Collection entries
++++++++++++++++++++

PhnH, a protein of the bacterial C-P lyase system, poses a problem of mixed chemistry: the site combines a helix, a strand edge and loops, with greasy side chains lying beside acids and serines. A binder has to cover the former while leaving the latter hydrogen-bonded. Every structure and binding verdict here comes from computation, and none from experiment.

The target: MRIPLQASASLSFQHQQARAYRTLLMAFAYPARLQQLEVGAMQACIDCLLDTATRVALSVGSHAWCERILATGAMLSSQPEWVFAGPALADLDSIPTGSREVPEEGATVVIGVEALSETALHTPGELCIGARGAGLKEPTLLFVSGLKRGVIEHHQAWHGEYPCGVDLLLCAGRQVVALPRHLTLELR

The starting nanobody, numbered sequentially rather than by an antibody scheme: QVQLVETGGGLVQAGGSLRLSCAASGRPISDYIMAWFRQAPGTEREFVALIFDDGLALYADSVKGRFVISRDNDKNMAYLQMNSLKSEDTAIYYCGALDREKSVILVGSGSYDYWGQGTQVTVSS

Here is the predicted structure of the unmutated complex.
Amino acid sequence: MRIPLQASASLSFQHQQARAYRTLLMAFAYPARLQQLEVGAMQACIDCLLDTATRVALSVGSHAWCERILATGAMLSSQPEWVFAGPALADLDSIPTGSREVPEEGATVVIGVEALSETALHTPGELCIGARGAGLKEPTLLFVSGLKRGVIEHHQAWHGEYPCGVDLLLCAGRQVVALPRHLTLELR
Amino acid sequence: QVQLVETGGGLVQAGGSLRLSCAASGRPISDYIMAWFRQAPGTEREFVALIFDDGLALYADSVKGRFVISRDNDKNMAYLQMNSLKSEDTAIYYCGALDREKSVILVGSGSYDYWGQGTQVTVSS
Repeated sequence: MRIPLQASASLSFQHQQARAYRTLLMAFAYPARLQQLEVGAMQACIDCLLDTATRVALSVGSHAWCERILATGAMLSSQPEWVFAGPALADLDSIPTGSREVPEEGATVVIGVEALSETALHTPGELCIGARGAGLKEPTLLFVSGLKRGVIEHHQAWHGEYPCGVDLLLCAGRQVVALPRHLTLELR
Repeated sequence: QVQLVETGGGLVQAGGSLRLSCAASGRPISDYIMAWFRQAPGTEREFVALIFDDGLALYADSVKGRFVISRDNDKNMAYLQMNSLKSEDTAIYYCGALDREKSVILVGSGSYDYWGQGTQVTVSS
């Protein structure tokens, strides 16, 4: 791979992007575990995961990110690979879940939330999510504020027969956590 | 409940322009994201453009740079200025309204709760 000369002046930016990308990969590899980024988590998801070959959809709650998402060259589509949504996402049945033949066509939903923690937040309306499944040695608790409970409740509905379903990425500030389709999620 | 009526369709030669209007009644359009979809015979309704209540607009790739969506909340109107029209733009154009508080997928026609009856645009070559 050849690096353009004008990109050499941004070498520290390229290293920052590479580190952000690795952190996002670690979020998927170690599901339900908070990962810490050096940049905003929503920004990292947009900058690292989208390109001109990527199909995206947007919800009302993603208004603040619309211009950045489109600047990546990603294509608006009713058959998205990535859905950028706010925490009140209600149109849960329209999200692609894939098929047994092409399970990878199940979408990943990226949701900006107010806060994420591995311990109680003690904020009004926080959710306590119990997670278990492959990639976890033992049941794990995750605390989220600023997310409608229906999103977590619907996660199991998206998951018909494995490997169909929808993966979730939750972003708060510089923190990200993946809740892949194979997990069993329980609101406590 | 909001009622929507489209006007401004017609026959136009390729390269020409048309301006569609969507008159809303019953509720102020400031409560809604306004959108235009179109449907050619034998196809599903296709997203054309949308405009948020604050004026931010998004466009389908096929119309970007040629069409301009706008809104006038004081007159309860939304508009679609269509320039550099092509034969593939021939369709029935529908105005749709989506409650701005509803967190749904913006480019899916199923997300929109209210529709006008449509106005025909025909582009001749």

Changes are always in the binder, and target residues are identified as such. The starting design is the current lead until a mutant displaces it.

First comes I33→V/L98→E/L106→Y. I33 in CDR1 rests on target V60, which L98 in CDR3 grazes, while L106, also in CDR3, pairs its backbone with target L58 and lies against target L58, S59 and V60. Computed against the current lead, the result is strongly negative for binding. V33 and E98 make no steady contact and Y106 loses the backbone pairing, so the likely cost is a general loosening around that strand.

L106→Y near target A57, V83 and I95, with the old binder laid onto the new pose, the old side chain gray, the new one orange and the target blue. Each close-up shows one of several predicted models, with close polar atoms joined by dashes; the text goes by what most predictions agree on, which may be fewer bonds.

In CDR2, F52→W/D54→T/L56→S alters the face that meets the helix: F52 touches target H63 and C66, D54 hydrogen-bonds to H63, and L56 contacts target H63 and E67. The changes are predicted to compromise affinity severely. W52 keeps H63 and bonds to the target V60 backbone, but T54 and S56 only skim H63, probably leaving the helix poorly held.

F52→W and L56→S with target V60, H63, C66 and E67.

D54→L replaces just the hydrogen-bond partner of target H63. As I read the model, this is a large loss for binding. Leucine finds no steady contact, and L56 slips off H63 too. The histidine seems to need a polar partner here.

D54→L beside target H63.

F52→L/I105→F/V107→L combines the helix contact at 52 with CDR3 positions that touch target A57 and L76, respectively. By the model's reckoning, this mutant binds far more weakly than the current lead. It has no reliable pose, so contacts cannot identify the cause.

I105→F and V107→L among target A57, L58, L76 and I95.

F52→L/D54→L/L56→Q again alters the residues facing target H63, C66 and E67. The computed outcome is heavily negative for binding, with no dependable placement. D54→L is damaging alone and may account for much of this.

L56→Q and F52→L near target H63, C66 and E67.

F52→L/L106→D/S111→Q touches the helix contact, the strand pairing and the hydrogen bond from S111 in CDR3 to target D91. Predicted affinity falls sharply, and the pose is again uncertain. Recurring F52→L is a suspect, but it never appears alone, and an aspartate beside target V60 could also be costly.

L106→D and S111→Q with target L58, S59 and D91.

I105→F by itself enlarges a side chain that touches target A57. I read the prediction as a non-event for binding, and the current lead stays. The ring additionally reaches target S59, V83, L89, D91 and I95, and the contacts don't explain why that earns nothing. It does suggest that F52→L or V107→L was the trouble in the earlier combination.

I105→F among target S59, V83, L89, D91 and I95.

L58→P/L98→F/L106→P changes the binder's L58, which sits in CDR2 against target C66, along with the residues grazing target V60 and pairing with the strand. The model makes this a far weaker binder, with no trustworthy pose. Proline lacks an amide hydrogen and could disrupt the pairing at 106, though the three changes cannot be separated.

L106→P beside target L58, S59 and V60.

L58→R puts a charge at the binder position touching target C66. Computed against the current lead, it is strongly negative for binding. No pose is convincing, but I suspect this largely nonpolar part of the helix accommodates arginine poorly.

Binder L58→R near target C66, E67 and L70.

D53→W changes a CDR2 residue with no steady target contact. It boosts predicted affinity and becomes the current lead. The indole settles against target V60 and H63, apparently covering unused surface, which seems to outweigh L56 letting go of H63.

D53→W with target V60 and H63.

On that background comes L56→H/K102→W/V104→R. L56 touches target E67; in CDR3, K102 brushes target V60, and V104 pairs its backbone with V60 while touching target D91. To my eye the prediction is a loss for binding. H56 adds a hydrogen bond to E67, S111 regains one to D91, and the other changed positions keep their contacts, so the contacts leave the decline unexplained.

++++++++++++++++++++

Problem details: Your answer must consist solely of the lines above between the line holding "In CDR2, F52→W/D54→T/L56→S" and the line holding "F52→W and L56→S", inclusive, copied exactly.

Answer to this task:
In CDR2, F52→W/D54→T/L56→S alters the face that meets the helix: F52 touches target H63 and C66, D54 hydrogen-bonds to H63, and L56 contacts target H63 and E67. The changes are predicted to compromise affinity severely. W52 keeps H63 and bonds to the target V60 backbone, but T54 and S56 only skim H63, probably leaving the helix poorly held.

F52→W and L56→S with target V60, H63, C66 and E67.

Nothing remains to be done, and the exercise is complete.